The pedagogical shift is noteworthy for young creatives who are absorbing this philosophy through her exhibitions, her virtual keynote at the Costume Society of America Conference, and her structured digital course created in collaboration with PLC Detroit. Technical skills such as draping, pattern-making, textile knowledge, and construction have long been the focus of design education. None of that is being disregarded by Carter. She is introducing the notion that a garment’s authority stems from its knowledge, which most curricula have tended to overlook. Queen Ramonda’s 3D-printed Isicholo crowns in Wakanda Forever were not ornamental. They were constructed using in-depth research on traditional headwear worn by Zulu married women in South Africa, filtered through the logic of Afrofuturism, which honors ancestral aesthetics while envisioning what they might become in a civilization that has never been colonized. A stylist doesn’t make that choice. It is a historian’s choice conveyed through the artistry of a fabricator.
As Carter’s influence grows through design schools, exhibitions, and online learning environments, it seems as though she is actually imparting a self-authorization philosophy. She has stated unequivocally that she always wanted to be the first, not out of a sense of competition but rather out of a quiet conviction that the stories she was sharing were important and worthy of praise. She advised graduating students at Suffolk University’s 2019 commencement to take risks, be unpredictable, and find validation within themselves rather than waiting for it from traditional industry structures. Black students entering design fields that have historically marginalized their perspectives and histories are especially affected by this message, which effectively tells them that having a thorough understanding of their own culture is not a niche interest but rather their greatest competitive advantage.
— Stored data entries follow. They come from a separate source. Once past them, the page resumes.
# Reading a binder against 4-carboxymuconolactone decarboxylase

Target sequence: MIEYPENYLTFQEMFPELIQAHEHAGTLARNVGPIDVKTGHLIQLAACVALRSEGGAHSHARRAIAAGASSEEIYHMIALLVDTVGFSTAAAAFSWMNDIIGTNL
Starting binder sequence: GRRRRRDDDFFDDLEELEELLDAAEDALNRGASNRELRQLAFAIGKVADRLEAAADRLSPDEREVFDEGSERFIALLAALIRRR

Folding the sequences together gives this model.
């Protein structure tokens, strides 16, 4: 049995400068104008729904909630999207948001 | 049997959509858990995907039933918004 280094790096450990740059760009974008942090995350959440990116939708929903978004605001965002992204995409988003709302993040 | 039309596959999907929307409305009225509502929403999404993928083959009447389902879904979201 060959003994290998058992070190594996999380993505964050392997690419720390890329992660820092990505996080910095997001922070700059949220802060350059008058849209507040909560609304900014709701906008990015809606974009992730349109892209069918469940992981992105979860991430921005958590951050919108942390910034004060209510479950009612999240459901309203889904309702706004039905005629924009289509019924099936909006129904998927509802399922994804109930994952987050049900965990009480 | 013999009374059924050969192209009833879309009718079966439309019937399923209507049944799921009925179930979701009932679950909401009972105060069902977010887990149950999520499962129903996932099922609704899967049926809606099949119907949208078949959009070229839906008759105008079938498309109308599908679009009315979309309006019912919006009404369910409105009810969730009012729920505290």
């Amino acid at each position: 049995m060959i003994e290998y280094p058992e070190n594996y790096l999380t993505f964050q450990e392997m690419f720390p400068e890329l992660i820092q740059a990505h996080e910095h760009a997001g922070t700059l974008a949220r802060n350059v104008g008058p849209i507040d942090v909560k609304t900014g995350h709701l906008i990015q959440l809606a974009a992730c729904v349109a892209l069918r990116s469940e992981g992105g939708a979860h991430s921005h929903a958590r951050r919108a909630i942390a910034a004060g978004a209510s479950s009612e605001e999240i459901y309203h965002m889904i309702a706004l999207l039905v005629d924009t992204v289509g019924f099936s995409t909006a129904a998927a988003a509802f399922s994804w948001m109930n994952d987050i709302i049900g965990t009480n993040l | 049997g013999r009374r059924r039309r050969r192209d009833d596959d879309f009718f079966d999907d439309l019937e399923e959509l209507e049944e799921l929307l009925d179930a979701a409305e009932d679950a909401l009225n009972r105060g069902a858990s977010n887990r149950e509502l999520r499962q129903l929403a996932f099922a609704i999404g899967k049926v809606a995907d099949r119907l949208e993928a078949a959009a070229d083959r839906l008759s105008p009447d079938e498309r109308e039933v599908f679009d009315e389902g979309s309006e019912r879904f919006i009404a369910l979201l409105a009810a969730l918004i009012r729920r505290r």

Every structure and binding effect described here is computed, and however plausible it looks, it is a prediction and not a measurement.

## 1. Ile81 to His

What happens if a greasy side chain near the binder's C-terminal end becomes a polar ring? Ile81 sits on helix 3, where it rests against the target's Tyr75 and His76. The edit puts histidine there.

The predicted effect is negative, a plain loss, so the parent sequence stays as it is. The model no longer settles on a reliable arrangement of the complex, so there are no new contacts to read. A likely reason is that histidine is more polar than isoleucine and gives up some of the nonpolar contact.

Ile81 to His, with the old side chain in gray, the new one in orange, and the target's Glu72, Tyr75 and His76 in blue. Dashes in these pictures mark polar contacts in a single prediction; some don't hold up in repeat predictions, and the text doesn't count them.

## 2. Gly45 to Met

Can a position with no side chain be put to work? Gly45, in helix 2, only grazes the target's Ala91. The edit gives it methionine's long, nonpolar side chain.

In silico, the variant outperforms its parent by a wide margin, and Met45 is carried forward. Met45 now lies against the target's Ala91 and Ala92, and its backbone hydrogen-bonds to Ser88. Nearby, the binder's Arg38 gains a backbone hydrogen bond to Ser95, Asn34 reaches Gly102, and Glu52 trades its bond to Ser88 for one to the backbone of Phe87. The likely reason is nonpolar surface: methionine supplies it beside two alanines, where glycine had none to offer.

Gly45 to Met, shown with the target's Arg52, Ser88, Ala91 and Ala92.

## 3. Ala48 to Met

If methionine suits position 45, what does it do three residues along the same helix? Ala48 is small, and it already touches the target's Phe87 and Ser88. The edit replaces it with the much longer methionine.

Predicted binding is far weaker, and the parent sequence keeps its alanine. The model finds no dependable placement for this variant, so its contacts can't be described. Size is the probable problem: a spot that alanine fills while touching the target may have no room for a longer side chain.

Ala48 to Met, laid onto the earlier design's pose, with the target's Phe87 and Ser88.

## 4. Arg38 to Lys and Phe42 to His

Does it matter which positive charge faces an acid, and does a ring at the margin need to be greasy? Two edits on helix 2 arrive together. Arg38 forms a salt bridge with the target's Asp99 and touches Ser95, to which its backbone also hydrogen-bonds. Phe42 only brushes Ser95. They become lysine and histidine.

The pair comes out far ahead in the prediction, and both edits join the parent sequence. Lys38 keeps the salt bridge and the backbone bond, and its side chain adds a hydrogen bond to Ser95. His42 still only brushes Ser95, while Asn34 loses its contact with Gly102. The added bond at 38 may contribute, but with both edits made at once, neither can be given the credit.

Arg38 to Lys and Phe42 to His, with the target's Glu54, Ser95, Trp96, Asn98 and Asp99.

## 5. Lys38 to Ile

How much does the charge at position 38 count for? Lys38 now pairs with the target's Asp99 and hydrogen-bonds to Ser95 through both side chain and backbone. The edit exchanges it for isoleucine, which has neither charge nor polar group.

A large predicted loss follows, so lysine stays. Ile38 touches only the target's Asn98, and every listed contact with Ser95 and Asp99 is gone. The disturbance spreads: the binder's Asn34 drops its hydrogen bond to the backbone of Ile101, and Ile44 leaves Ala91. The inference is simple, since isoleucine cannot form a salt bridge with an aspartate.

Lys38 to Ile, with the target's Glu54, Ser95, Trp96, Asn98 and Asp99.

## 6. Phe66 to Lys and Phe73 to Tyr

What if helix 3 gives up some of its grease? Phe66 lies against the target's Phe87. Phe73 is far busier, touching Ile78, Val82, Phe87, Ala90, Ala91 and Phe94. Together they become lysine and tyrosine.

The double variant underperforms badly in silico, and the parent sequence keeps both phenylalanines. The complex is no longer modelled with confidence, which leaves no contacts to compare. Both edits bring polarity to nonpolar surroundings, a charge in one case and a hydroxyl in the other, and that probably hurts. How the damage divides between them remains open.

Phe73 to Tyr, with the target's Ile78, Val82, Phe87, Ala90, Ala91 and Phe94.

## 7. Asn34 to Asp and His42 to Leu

It’s still unclear if educational institutions will take Carter’s framework seriously enough to alter the way their curricula are actually organized, or if her influence will continue to be inspirational rather than structural. However, the case for teaching design the way Carter practices it is already complete in the Indianapolis Children’s Museum, those five dresses, the young child who noticed something lovely, and the researcher who saw everything beneath it.